In unit-vector notation, what is the torque about the origin on a particle located at coordinates (0, -2.24 m, 9.78 m) due to (a) force 1 with components F1x = 2.70 N and F1y = F1z = 0, and (b) force 2 with components F2x = 0, F2y = 2.92 N, F2z = 4.02 N?

We can find the torque using the cross product:

τ1 = r1 × F1

where τ1 is the torque due to force 1, r1 is the position vector of the particle, and F1 is the force vector.

For force 1, the position vector r1 is given by:

r1 = (0, -2.24, 9.78)

And the force vector F1 is given by:

F1 = (2.70, 0, 0)

Now we can find the cross product:

τ1 = r1 × F1 = (0 * 0 - 2.24 * 0, -2.24 * 0 - 9.78 * 2.70, -2.24 * 2.70 - 0 * 0)
τ1 = (0, -2.24 * 2.70 - 0, -2.24 * 2.70)
τ1 = (0, -6.048, -6.048)

That is the torque due to force 1. Now we need to find the torque due to force 2:

τ2 = r2 × F2

where τ2 is the torque due to force 2, r2 is the position vector of the particle, and F2 is the force vector.

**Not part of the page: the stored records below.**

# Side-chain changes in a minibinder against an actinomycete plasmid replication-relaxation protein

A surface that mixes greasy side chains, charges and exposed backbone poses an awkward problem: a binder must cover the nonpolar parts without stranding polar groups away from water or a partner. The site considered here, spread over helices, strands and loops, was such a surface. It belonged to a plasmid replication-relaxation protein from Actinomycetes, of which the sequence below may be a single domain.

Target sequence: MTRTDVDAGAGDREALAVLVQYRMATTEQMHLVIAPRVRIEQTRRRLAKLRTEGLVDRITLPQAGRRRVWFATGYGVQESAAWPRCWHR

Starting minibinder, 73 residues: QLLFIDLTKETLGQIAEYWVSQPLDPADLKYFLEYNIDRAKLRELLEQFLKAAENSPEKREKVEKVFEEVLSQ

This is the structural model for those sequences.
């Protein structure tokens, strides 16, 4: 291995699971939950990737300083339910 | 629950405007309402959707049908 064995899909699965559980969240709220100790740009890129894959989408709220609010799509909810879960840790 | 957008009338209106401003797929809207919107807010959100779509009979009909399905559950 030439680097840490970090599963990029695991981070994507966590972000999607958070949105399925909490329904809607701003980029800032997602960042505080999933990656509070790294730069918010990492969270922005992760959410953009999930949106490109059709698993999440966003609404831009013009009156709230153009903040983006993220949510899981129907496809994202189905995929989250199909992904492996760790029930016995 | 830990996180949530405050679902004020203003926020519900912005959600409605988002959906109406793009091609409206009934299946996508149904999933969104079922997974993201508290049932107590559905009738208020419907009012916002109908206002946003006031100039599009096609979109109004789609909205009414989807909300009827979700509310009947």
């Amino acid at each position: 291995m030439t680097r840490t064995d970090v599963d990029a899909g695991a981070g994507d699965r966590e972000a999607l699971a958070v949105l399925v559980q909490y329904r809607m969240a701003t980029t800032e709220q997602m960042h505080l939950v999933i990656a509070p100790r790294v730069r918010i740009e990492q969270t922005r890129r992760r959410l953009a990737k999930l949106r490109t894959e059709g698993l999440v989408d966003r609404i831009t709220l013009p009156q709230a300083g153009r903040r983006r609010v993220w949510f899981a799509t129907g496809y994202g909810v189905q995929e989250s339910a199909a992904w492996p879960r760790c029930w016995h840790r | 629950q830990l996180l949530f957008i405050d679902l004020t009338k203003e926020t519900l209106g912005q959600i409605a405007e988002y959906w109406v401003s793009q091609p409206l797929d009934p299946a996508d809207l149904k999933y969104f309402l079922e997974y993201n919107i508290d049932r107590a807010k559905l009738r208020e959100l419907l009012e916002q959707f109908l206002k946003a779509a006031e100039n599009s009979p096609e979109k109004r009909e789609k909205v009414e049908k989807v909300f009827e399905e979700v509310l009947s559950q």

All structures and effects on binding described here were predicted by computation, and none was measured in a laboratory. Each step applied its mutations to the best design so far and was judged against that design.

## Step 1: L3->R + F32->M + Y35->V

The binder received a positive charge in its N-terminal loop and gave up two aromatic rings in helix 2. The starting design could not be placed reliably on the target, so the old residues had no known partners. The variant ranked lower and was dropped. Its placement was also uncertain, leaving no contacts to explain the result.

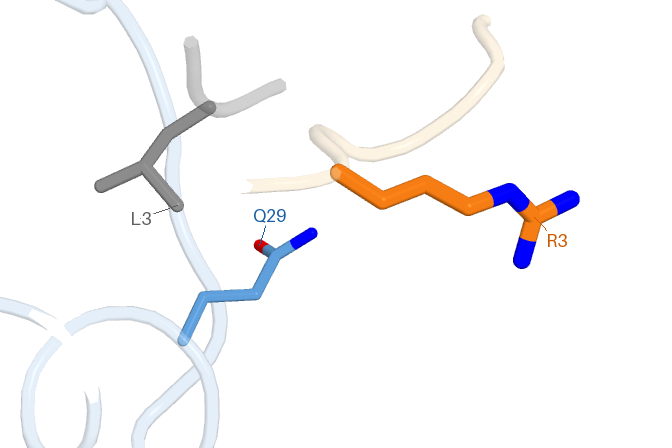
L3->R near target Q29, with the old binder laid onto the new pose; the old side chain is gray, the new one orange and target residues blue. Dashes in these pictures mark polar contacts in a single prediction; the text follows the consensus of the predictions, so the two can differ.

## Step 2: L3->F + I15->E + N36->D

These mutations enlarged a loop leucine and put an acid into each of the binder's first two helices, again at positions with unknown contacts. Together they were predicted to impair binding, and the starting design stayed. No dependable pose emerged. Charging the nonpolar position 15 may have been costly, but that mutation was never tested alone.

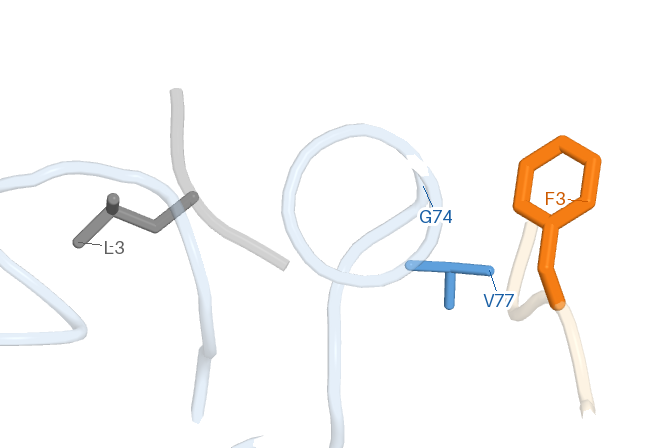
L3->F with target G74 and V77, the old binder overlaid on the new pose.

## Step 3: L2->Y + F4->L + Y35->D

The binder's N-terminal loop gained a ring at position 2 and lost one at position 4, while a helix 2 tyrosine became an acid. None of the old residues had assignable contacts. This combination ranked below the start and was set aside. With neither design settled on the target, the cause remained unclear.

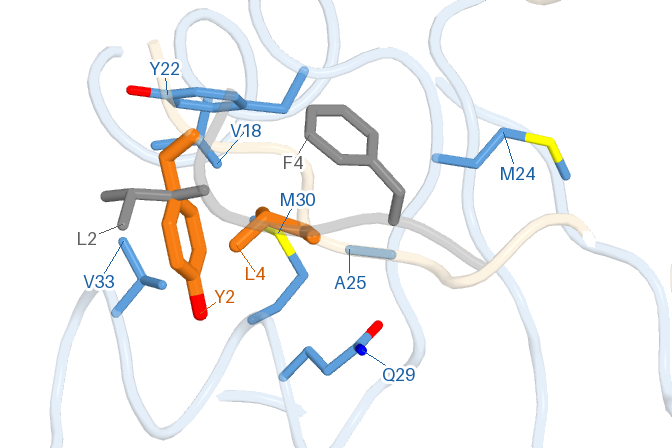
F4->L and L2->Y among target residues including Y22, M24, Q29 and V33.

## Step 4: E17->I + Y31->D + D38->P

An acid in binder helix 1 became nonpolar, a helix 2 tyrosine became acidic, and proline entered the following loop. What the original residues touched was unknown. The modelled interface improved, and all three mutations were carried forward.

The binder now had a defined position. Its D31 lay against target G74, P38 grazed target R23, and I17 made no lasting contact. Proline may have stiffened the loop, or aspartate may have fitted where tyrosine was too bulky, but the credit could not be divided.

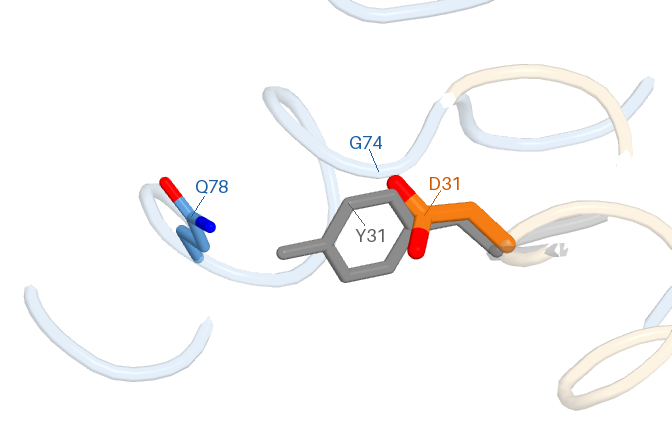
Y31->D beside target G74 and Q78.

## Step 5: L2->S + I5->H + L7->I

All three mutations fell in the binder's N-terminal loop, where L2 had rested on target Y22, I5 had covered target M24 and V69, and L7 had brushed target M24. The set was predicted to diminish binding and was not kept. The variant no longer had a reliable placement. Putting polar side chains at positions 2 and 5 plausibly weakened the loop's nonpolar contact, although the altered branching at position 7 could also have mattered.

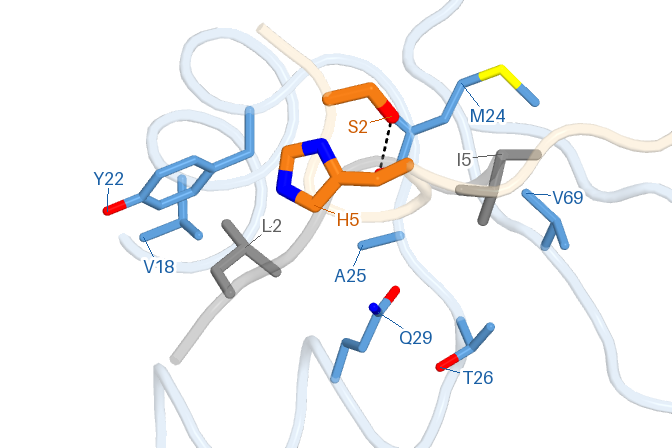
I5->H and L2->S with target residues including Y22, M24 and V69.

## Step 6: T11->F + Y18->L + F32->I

For force 2, the position vector r2 is the same:

r2 = (0, -2.24, 9.78)

And the force vector F2 is given by:

F2 = (0, 2.92, 4.02)

Now we can find the cross product:

τ2 = r2 × F2 = ( - 2.24 * 4.02 - 9.78 * 2.92, 9.78 * 0 - 0 * 4.02, 0 * 2.92 - (-2.24) * 0)
τ2 = ( - 9.0048 - 28.5756, 0, 0)
τ2 = (-37.5804, 0, 0)

Now we have both torque components:

τ1 = (0, -6.048, -6.048)
τ2 = (-37.5804, 0, 0)

So the total torque on the particle is the sum of these two:

τ_total = τ1 + τ2 = (0 - 37.5804, -6.048 + 0, -6.048 + 0)
τ_total = (-37.5804, -6.048, -6.048)

In unit-vector notation, the torque due to force 1 is (0, -6.048, -6.048) Nm and the torque due to force 2 is (-37.5804, 0, 0) Nm.